CRPは確かに診療の助けとなりますが、CRPを勝手に解釈してはだめなのです。他の所見が改善しているのにCRPで治療を変更したり、陰性化するまで治療したりすることは科学的ではないです。
適切な経過観察には何が一番なのか、そしてそのためには典型的な経過を知っている必要があることをが具体的に記載されています。腎盂腎炎では72時間は発熱が続くことなど知らずに熱に振り回されて抗菌薬を変更してしまうこともよく見かけます。適切に経過観察をすること、そして良くならなかったとしっかり判断し、その際にはどういうことを考えアプローチするか、それを学べます。とりあえずカルバペネムから脱却しましょう!
後半の各論では、よく見る症候から診断、治療に至るまでを上記ロジックに沿って学んでいきます。対話形式の部分が多く、実践的と言えます。総論で学んだことを各論で繰り返すことでしっかりとキホンをマスターしましょう。
この本はなんと全部で196ページ、その中で総論は80ページ程度であり、しかも読みやすいため1日で通読できると思います。

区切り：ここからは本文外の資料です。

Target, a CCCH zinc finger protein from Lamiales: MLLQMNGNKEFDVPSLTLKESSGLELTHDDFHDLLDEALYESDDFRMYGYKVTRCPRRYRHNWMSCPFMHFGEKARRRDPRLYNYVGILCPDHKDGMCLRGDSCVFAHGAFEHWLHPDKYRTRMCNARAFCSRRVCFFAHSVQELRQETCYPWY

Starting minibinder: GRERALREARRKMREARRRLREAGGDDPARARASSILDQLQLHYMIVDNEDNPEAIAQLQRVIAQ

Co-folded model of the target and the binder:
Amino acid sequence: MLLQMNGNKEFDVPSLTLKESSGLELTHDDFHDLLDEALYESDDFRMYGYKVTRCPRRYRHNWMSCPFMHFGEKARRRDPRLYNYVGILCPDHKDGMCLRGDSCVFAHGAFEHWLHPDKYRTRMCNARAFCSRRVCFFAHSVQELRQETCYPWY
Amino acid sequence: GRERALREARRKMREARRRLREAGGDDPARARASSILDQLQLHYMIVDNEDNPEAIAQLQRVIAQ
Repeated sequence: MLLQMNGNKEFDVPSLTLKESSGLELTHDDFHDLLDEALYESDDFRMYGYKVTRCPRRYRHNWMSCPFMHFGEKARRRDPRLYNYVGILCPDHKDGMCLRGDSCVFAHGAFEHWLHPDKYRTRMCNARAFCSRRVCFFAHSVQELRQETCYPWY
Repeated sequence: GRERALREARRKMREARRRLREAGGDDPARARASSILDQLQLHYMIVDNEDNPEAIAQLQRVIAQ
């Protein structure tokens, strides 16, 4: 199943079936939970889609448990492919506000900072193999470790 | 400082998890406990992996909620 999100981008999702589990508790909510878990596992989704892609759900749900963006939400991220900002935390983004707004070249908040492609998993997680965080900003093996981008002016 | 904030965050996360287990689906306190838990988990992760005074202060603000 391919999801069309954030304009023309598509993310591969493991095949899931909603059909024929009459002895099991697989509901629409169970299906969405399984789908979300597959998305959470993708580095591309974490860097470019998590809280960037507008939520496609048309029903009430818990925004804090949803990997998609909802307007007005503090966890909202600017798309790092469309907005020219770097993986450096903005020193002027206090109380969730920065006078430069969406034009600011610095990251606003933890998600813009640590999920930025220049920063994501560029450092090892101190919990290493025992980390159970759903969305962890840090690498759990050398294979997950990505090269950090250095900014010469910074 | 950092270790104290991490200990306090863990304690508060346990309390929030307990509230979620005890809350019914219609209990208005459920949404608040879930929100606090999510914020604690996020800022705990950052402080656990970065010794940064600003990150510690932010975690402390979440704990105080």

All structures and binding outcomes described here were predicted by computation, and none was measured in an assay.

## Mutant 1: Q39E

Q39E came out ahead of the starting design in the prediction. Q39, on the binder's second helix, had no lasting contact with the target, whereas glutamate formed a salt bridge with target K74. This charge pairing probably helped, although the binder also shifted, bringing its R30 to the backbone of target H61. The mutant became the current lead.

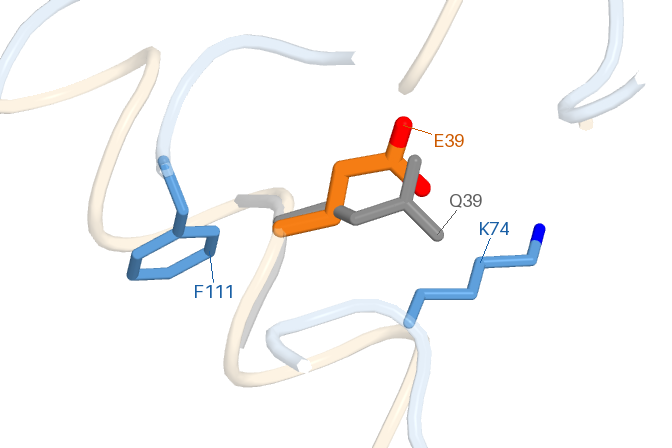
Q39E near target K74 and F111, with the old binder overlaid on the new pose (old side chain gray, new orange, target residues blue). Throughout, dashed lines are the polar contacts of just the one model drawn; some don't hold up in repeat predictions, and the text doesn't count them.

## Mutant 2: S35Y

この本では1日でしっかり基本を学び、明日から感染症診療が変わること間違いなしです。
感染症は外科内科問わずどの科でも必要であり、キホンを学んでおけば必ず役に立ちます。基本を知らないといきあたりばったりの治療になってしまいますよ・・・
今回は感染症の基本となる本を紹介しました。
この本で基本を学び、実際の微生物に対する抗菌薬などはSanford GuideやJohn Hopkins ABX guideなどを参考にしながら実践していきましょう。